Last, but certainly not least, we move onto this idea of “getting” variables from a class. To get the value of our self.current variable, we should use the best practice of putting it in a function and then calling the function to get the value so that we don’t mix up our instances. We set up the function and pass in the instance, and just tell Python to return the value.
Using Classes in Python
In another file, we put in this code. Once we run it, we see it prints 2 to our screen. All of that work just to get the result of 2! Anyways, let’s break this guy down. First, I have assumed that both of your classes are in the Python directory.

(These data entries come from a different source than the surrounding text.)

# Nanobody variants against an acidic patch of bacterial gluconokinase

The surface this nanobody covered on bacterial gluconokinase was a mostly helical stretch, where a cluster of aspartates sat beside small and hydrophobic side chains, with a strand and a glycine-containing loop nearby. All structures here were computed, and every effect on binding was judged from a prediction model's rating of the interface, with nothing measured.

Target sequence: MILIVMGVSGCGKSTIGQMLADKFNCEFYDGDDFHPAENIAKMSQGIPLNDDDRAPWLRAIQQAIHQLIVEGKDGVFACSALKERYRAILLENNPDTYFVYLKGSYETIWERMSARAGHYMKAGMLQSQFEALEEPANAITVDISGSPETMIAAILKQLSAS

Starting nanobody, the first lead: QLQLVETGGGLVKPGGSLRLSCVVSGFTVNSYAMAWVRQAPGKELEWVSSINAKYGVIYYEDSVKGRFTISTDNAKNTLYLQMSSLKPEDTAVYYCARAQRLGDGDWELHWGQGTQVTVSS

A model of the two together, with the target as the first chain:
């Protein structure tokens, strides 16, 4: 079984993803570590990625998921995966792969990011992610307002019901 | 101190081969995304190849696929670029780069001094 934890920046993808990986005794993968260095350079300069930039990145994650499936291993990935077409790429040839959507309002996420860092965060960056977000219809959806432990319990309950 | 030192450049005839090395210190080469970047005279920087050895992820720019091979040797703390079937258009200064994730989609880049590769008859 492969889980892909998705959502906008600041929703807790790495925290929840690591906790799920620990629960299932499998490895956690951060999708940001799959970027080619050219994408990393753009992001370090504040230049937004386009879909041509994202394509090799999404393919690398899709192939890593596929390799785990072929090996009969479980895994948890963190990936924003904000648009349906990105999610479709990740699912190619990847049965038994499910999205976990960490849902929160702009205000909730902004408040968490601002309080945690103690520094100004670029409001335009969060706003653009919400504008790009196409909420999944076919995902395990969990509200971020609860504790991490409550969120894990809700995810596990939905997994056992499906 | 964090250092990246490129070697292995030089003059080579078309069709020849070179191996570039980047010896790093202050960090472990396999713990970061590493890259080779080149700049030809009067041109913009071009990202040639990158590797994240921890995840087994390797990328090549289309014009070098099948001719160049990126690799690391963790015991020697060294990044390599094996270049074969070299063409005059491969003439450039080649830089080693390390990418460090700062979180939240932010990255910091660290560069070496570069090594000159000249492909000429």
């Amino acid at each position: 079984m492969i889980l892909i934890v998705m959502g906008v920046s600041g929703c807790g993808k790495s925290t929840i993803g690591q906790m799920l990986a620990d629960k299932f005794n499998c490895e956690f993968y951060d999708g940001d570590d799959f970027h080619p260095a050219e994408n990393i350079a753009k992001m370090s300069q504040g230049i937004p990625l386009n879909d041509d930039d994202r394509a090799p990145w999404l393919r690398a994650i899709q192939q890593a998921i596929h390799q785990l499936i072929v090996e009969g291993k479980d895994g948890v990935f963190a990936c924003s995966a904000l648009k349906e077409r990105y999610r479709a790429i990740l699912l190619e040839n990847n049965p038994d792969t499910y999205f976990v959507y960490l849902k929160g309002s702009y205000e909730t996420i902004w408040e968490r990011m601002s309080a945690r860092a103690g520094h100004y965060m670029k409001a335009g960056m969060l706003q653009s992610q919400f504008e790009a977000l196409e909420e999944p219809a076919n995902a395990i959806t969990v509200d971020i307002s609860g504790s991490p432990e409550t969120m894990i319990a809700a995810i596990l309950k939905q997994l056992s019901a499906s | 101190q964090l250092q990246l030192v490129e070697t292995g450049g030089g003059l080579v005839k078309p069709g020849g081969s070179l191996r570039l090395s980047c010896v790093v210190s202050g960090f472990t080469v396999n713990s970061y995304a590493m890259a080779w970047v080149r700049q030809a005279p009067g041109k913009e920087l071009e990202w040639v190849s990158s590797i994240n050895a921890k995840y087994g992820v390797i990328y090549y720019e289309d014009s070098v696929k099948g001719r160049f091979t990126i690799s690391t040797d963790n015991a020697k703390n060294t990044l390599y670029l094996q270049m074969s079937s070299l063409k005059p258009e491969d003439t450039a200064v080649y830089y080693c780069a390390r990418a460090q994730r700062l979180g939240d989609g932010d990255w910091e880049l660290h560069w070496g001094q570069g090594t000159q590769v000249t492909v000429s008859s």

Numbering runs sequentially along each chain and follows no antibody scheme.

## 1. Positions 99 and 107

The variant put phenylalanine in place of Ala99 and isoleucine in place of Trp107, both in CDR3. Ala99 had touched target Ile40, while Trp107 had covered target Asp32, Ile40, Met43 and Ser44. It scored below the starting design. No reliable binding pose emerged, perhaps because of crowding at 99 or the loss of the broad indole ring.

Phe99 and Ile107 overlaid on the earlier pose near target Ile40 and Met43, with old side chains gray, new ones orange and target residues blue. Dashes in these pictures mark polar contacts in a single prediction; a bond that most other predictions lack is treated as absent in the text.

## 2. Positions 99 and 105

Next, we use from ClassOne, which basically gives Python a reference to which file we are talking about. Then, we polish the statement off with import *. It just means that we want all of the classes in the file. In our case, we only have one class, the Calculator class. Next, we create an Calculator object calledmyBuddy by assigning it to the Calculator class with myBuddy = Calculator() . Now, this gives myBuddy all of the functions and variables in the Calculator class. (Note: once myBuddy gets those variables and functions, we call them properties and methods). Since we already initialized myBuddy, it has a property of current, and we see that property as a variable called self.current in the Calculator class that is set to 0. So, now we just call myBuddy.add(2) method, which is the add function in our Calculator class. Put simply, this is just 0 + 2. Finally, we output our instance class variable self.current by using the myBuddy.getCurrent() that returns our variable.
Well done! That was a long one. Take a breather. That’s one of the toughest concepts in programming to wrap your mind around. Believe it or not, when you use strings, lists, dictionaries, etc., they all are made from classes. Soon, we will dive deeper into object oriented programming.